Em pós-pandemia e em tempo de guerra, é mesmo difícil responder e dar características distintivas a um coletivo, não sei mesmo medir não só o conjunto dos portugueses ou outros conjuntos contidos em outras denominações, que me dizem muito sobre si mesmos como parte ou o total desse universo. O que sei eu dizer sobre os americanos ou os espanhóis? Muito pouco. Mas eu tenho amigos americanos e espanhóis. Digo isto como também se diz – eu até gosto de pretos, até tenho um amigo preto. Os meus melhores amigos ciganos são o Ricardo Pinto (trompete) e o Francisco Jordão (basquetebol), o Chico ainda soma mais uma qualidade à qual eu pertenço também. É angolano. E o pai do Sapo tem uma namorada cabo-verdiana. Pensar ou desenvolver noções externas, sobre a condição do outro que me é distante pode ser um ato também paternalista e até colonial. Eu, na pesquisa que tenho feito nos últimos tempos sobre estes assuntos e que começou em 2005, tive sempre esta pergunta a latejar: «Mas por que raio tenho de ser eu a responder a esta questão?!» Talvez seja porque sou português, angolano e cabo-verdiano. É assim que eu encaro o assunto, depois percebo que pouco sei até sobre esses outros assuntos. Depois, descubro que é importante saber quais as pontes internas importantes para que este meu sistema interior se desenvolva. Também percebo que muito pouco sei. A ignorância é sempre uma coisa tramada, no meu ponto de vista. Desculpe, não sabia. A curiosidade, essa ajuda sempre. É bom quando as nossas ideias, mesmo que não sejam percebidas, sejam ouvidas. Percebe-se pouco, sim, sobre as bases da nossa cultura.
O racismo é um problema que nos atrasa muito, todos nós, brancos/pretos ou mulatos, sabemos o que é porque já o sentimos, quem nunca sentiu é porque nunca saiu da sua rua. Se eu fosse brasileiro, nunca usaria a palavra mulato. Mas uma família de mulatos de Benguela nunca terá um problema com isso. Os rótulos são sempre um problema, eu sei, e mulato vem de mula.
Sim, devem acontecer documentos sobre as mais variadas formas que registem a memória dos tempos e dos traumas, para que a opressão de um sobre o outro deixe de ser uma coisa que se encontra assim que se sai da porta das nossas casas nas mais diversas cidades.

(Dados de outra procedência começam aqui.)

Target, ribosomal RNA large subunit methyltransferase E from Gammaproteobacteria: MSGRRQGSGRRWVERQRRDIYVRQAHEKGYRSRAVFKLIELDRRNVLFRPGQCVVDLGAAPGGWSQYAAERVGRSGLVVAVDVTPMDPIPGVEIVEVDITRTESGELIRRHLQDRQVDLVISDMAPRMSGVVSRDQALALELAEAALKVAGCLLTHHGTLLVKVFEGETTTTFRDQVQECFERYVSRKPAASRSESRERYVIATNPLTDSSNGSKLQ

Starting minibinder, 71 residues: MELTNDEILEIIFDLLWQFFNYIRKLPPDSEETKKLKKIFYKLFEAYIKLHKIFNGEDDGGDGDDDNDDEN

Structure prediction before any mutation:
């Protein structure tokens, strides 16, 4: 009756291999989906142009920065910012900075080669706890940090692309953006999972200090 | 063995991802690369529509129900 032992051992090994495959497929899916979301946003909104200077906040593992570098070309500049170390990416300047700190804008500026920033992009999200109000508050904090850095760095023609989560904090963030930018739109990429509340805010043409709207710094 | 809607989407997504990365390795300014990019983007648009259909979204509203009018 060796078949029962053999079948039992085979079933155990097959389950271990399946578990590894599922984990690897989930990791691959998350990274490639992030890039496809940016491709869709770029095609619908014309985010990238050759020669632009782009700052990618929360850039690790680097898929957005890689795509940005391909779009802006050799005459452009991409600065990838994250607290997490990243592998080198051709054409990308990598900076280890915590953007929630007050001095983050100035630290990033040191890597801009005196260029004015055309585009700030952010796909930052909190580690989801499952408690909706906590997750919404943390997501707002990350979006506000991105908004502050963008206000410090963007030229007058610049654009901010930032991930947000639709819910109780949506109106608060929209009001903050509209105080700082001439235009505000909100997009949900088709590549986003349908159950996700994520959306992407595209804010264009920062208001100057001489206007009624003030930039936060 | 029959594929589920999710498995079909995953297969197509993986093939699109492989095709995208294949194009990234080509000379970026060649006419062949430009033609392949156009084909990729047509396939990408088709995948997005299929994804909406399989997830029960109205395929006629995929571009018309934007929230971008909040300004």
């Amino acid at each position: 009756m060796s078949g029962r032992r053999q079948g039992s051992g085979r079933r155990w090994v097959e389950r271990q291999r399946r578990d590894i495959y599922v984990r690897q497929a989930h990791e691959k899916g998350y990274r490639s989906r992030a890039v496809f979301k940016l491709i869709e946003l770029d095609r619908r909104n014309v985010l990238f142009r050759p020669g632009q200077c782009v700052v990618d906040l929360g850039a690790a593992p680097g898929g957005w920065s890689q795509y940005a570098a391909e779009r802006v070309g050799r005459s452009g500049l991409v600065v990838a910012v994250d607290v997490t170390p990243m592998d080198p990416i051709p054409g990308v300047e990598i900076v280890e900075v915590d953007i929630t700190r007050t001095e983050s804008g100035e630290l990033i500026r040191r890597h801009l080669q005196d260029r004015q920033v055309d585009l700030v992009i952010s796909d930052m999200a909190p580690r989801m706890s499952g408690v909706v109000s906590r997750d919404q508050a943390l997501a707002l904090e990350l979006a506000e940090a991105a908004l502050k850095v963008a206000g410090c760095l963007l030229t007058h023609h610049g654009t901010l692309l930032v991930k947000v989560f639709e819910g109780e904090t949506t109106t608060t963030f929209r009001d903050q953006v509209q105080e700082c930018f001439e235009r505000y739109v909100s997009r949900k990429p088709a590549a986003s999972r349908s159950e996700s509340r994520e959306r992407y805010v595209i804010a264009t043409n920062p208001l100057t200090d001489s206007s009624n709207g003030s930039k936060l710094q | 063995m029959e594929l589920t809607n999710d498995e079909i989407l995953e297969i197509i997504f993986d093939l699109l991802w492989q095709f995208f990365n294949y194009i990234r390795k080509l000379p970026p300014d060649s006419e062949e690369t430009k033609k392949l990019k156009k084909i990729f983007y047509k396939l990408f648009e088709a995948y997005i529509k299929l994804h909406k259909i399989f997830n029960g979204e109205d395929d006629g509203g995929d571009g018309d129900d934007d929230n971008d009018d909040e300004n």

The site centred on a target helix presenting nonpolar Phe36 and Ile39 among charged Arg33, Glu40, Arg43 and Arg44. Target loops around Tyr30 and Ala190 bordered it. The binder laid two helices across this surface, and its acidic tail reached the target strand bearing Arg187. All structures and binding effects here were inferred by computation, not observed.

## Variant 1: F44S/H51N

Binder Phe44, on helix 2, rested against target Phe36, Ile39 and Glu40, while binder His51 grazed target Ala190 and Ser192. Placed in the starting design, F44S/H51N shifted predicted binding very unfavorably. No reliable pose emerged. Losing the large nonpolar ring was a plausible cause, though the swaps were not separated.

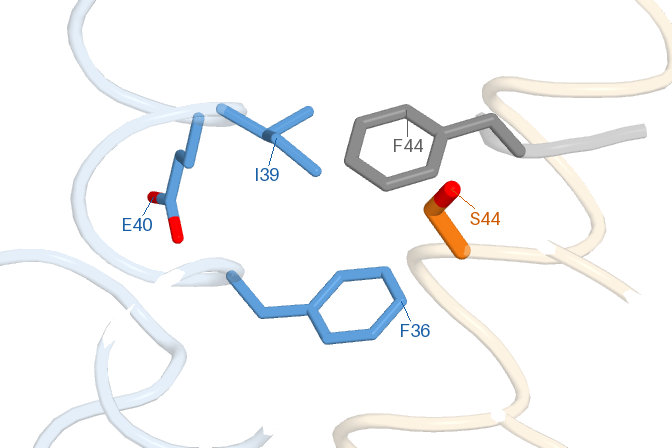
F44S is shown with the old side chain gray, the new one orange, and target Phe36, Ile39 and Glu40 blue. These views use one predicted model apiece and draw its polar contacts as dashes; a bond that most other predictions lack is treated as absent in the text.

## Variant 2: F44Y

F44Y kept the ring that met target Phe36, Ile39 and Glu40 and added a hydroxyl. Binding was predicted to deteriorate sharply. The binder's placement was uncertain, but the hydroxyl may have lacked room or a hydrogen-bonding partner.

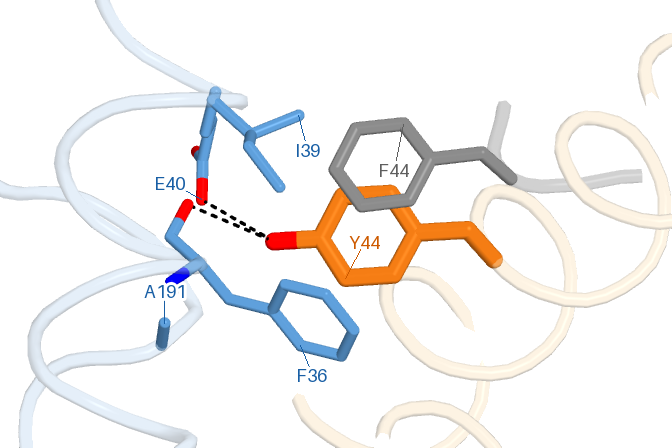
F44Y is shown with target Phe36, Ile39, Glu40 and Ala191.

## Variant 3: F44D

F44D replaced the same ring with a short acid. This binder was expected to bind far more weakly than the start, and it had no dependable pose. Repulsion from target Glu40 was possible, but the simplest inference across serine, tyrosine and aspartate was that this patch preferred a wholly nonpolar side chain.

Penso que se fala e se escreve muito pouco sobre o passado colonial em Portugal. Até porque o colonialismo veio a terminar com as Lutas de Libertação em África, há apenas meio século. O passado colonial de Portugal é história recente também, mas tendemos a pensar neles como sendo somente a história do século XV, XVII e XVIII… A população é educada através daquilo que se evoca em termos de memória. Através do que se escreve, do que se decide expor e discutir. E, infelizmente, continuamos na senda da história de encantar dos Descobrimentos, mesmo quando se lhe muda o nome para Expansão Marítima, e é isso que as pessoas associam ao colonialismo. A uma época memorável da história nacional, da heroicidade do homem lusitano e da grandeza de Portugal. Há uma omissão sistemática da história da violência colonial, da escravatura e do tráfico de pessoas escravizadas, mas também da história da resistência ao colonialismo, que foi bastante e secular. Assim, a memória e o pensamento sobre o passado colonial português continuam a cumprir os desígnios de uma visão nacionalista que é sombria, na medida em que não se conhece nem se dá a conhecer como de facto foi e é.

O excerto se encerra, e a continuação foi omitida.